Apropos Haßbergkliniken: Was dem Haus helfen könne, sei die Tatsache, dass künftig die Pflegepersonalkosten aus den Fallpauschalen „herausgerechnet“ werden. Stattdessen vereinbaren Krankenhäuser zukünftig Budgets mit den Krankenkassen. Die Personalkosten sind in den Haßbergkliniken sehr hoch, da sehr viele langjährige Kräfte hier arbeiten, die nach Tarif arbeiten. „Das ist auch gut so“, betont Sabine Dittmar, „doch somit reichen die Fallpauschalen nicht“. Die wiederum halfen bislang Häusern, die das Geld in (Bau-)Investitionen anstatt in die Pflege gesteckt hatten – eigentlich Aufgabe der Länder, so Sabine Dittmar. „Wir wussten uns da auch nicht mehr zu helfen“, erklärt sie: Doch die Klagen aus dem Bereich der Pflege seien zu stark gewesen.

Insgesamt sieht Sabine Dittmar auch für das kleine Haus der Haßbergkliniken eine Zukunft. „Aber ich glaube, die kleinen Häuser können nicht ohne Kooperation mit großen Häusern funktionieren.“ Netzwerken sei hier ebenso wichtig, wie Spezialisierungen. Dittmar geht davon aus, dass die Haßbergkliniken als Notfallkrankenhaus (Stufe 1) eingestuft werden, die Zuschusshöhe dafür werde aber aktuell noch ausgehandelt. Die ärztliche Versorgung auf dem Land stehe ganz groß auf der gesundheitspolitischen Agenda, betont die Bundestagsabgeordnete. Um mehr Ärzte aufs Land zu bekommen, möchte sie erreichen, dass die Zulassungssperre fällt: Dass sich also bereits ein weiterer Arzt ansiedeln kann, auch wenn seine Stelle gewissermaßen noch besetzt ist – dessen berufliches Ende aus Altersgründen aber abzusehen sei.
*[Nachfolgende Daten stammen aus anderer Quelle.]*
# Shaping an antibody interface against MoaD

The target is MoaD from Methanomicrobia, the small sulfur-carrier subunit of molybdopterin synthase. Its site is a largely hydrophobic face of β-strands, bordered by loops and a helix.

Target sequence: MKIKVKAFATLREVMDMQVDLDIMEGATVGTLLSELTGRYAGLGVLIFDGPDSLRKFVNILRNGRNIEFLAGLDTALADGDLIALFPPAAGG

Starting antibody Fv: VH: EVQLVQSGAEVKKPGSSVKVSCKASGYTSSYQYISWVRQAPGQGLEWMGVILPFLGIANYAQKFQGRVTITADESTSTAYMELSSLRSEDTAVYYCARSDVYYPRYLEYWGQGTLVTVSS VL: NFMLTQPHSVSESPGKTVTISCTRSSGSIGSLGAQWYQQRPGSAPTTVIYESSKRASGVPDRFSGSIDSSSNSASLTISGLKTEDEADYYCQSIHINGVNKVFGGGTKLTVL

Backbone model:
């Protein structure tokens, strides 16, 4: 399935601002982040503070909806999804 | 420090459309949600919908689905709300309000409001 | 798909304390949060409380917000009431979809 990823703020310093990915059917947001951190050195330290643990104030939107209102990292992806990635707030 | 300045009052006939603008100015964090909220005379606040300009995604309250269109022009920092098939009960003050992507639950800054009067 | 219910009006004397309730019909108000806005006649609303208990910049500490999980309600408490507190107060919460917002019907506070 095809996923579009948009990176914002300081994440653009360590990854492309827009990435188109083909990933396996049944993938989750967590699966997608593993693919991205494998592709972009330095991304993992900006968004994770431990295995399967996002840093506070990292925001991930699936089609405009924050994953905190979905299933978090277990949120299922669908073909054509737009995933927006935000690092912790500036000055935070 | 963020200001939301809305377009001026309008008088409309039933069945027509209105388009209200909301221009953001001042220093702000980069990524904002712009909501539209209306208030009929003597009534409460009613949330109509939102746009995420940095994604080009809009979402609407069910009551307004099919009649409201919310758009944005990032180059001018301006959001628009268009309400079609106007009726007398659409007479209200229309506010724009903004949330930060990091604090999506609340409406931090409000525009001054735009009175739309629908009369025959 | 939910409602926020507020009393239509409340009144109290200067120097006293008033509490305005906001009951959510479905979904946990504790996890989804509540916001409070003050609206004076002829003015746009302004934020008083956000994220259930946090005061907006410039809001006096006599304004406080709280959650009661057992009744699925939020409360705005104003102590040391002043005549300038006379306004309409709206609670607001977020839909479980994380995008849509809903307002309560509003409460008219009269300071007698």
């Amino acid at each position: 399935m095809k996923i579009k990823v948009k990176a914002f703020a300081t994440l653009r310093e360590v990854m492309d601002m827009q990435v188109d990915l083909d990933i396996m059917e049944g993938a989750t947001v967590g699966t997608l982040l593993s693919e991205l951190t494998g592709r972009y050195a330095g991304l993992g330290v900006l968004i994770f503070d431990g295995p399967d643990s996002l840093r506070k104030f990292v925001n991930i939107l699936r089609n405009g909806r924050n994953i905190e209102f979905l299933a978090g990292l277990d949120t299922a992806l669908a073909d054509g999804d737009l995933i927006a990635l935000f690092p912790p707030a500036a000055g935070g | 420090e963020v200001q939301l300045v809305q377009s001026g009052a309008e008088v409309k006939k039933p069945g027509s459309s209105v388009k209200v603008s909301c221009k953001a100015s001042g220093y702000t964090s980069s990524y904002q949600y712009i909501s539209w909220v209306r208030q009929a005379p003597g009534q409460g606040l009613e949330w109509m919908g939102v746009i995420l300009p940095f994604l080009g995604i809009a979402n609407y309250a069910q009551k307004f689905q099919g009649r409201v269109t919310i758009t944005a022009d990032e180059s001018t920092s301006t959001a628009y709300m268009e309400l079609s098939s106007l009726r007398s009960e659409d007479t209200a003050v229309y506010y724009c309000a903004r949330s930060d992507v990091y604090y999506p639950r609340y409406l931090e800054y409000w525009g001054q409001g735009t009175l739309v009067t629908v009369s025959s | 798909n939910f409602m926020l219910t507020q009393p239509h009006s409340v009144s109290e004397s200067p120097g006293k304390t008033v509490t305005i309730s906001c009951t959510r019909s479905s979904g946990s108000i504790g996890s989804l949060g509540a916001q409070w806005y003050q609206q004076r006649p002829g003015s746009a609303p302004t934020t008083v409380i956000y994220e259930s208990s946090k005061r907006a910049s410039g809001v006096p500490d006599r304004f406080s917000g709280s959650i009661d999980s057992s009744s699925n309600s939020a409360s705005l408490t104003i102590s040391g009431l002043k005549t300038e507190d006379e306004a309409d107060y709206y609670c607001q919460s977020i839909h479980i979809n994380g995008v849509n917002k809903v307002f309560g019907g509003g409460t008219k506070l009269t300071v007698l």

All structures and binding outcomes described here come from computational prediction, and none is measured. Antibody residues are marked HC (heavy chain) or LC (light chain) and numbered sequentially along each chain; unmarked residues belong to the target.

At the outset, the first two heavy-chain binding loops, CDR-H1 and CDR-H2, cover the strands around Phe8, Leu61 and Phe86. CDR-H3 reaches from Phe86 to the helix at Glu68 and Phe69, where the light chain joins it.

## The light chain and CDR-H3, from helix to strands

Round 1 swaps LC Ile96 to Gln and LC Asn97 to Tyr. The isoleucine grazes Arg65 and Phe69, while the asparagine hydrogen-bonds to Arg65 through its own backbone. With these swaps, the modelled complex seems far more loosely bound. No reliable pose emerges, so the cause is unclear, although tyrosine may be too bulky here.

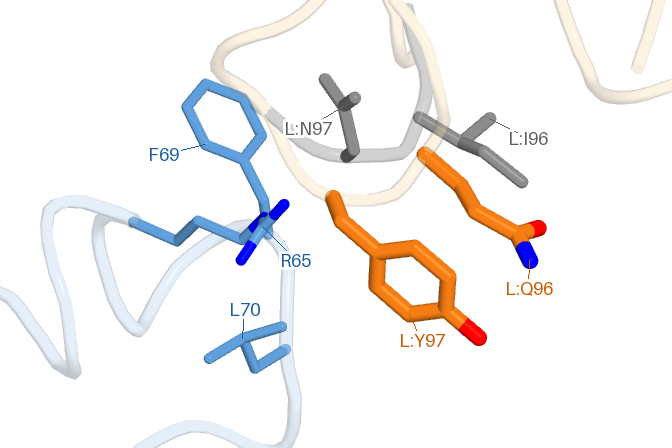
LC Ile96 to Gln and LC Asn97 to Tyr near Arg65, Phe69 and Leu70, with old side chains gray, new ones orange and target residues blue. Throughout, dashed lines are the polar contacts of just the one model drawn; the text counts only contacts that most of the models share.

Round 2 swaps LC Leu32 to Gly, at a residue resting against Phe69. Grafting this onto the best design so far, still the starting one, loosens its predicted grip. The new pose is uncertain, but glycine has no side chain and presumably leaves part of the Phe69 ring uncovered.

Auch die Diskussion um einen Kinderarzt im nordöstlichen Landkreis Haßberge hat Sabine Dittmar verfolgt. Mit Kinderärzten ist der Kreis ausgezeichnet versorgt, nur sitzen alle Stellen in Haßfurt. Die Praxis hier erfährt bei Experten großes Lob. Für „Routinegeschichten“, also Impfungen oder Vorsorgeuntersuchungen könnte sich Sabine Dittmar eine „Zweitpraxis“ in Ebern vorstellen, „das würde die KV unterstützen“. Überdies soll bei den Kinderarzt-Stellen die Beplanung geändert werden und künftig so wie bei den Hausärzten gelten – also nicht nach Kreis, sondern in kleineren Regionen beplant werden.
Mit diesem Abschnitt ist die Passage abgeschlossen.